To begin the story at the beginning, read "Part 1: Post 1: Beginning Again," published in January, 2013. To consult a description of the campus, read "Part 1: Post 14: The Greening of Campus," published in March, 2013.

Tuesday, July 10, 2018

Mastery Year 2: Part 4: post 4: Who Offers Thanks

The heat is on, now, full, fierce summer, the kind of weather that is delicious and lazy if the livin is easy and you have nothing particular to do, but it's miserable otherwise. Fortunately, the days are long, as though the sun, too, wants to get up early while it's still cool and linger in the evening when the air grows soft again.

I've been introducing Steve and his baby to the art of walking around just after dawn, and the equally alluring art of doing nothing at all in the shade in the afternoon. The other day, we were engaged in the nothing at all part under an elm tree near the Mansion. Charlie, Joy, and Apple Blossom and Joy sat nearby, although we hadn't said anything since we all sat down, so I am unable to say whether we were sitting together in the social sense or not. Perhaps we were all simply enjoying the same shade.

A group of young day-campers ran by, ignoring us, playing some kind of imaginative game in the sunshine. The one running in front (being chased?) turned toward the others and sang out "ooooooooooo!" while slapping at his open mouth with one hand. One of the following children said "Pow! Pow!" shooting an invisible gun. The other must have had a Star Wars blaster, because she said "Pew! Pew! Pew!" instead.

"Why don't we have any Indians here?" asked Apple Blossom.

"We have at least three," said Charlie, rattling off the names of three yearlings with ancestry on the Indian Subcontinent.

"No, I mean like them," Apple clarified, pointing to the children.

"Them? Well, there they are."

Apple sighed and rolled her eyes. Charlie smiled, fractionally.

"How do kids learn stereotypes like that?" complained Steve.

"They're six years old," I said. "Maybe they just like making that noise."

"While pretending to be Indians," Steve added.

"Seriously, though," said Apple,"why no Native Americans?"

"I don't know that we don't," I pointed out. "I don't know everybody's ethnic background. I don't know yours."

"Mostly German," said Apple.

"I don't think they need this place," said Joy.

Charlie rolled his eyes.

"And they are an extremely small portion of the population," he put in. "Statistically, you'd expect them to be rare."

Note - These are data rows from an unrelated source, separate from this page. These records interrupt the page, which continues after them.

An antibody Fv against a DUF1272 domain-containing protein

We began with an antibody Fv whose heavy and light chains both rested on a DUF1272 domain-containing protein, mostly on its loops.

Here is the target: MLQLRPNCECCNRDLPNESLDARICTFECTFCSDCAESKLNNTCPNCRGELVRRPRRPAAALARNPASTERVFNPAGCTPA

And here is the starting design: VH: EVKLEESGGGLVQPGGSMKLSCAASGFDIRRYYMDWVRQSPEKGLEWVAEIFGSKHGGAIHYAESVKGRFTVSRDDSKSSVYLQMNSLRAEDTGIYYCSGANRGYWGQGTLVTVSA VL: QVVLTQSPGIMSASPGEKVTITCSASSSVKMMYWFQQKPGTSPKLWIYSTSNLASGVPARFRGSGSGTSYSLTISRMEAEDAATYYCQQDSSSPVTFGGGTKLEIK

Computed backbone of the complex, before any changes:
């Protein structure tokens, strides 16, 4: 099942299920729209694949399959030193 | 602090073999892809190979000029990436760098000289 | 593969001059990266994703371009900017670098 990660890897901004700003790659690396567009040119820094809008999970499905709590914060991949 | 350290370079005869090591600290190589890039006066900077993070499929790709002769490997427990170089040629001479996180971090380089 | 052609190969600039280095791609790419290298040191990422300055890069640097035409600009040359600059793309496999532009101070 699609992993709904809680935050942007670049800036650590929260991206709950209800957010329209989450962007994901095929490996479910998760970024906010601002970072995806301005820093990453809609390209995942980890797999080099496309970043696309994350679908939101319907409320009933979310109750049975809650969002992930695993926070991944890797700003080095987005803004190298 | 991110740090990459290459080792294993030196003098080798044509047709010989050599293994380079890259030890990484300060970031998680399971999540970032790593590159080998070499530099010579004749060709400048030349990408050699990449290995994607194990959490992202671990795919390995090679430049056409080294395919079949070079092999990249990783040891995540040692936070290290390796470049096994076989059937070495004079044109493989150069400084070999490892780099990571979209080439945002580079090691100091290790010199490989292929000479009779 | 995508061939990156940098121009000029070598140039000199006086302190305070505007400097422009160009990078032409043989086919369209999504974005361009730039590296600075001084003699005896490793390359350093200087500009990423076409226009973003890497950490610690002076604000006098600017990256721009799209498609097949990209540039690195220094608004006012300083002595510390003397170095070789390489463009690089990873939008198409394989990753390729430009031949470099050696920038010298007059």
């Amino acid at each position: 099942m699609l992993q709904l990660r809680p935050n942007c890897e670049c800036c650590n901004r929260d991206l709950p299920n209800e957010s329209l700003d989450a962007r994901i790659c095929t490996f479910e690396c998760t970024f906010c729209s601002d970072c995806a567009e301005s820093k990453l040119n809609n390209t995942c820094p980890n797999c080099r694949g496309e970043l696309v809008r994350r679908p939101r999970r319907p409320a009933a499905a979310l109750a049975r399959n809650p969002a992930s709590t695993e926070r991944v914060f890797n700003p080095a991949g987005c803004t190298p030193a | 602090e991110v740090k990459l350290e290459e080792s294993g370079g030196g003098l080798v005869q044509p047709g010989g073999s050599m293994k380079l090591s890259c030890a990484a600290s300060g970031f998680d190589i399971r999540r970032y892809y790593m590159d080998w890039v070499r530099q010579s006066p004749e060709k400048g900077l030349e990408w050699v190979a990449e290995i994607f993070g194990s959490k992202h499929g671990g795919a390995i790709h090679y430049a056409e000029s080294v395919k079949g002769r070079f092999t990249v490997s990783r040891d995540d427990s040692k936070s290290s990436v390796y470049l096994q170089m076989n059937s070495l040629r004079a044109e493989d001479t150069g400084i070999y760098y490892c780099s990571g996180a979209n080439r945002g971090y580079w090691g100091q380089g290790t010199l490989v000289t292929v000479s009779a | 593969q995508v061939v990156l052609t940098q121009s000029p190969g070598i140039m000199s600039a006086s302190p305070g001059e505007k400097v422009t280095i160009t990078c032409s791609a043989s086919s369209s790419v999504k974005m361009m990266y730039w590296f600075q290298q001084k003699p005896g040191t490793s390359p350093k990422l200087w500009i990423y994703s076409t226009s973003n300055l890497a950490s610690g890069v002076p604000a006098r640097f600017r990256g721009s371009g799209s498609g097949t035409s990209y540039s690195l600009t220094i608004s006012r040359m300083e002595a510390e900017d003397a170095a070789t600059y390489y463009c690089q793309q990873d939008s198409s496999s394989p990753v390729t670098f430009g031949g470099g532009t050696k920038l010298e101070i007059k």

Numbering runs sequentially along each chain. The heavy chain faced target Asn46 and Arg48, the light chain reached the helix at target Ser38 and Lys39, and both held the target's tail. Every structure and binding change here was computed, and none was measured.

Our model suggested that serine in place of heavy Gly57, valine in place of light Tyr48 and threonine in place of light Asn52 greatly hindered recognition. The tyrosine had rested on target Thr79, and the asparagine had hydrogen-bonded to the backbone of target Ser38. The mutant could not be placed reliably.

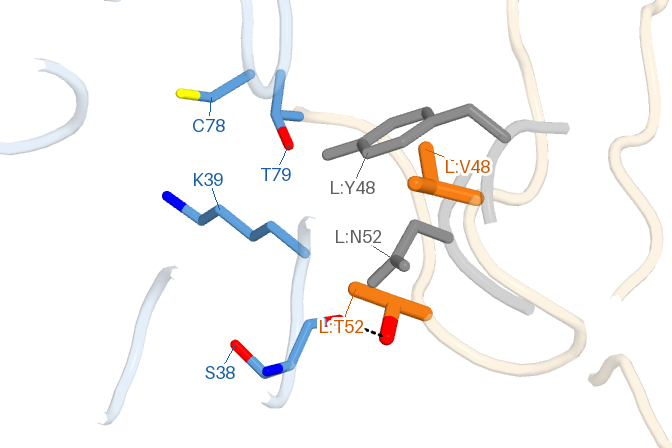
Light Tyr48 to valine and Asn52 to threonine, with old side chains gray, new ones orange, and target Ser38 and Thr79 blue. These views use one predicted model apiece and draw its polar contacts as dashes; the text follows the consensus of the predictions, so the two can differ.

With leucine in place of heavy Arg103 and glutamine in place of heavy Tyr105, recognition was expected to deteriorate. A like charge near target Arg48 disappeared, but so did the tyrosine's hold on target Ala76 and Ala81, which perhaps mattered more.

"But not non-existent," said Apple. "We're not that small a school."

"We're mostly white, here" acknowledged Steve. "When nothing changes, nothing changes."

"What do you mean, they don't need this place?" asked Apple of Joy. "I would think it would be the perfect place for them."

"Exactly. What we have to give, they already have. Like showing gratitude to the natural world."

"You can't make generalizations like that!" protested Steve, "you're totally romanticizing a culture you don't understand."

Joy looked surprised to be thus taken to task by a student, but then she shrugged her shoulders. She didn't contradict Steve, though.

Charlie reacted more forcefully.

"What, walking around giving coins to plants?" he said. I should explain that a lot of people on campus make a practice of leaving a small gift, usually a coin, sometimes a small crystal or some other offering, as thanks whenever they harvest a wild plant for any reason. Charlie has never thought well of it. "Of what possible use could a coin be to a plant? Is it going to buy itself ten cents' worth of fertilizer. Meanwhile, you get to feel all noble and shit for leaving religiously inspired trash."

"And what do you do, when you harvest a plant or an animal?" Joy asked, knowing the answer.

Charlie did not respond, Just looked at each other, but I knew the answer. And I knew that Charlie offers thanks.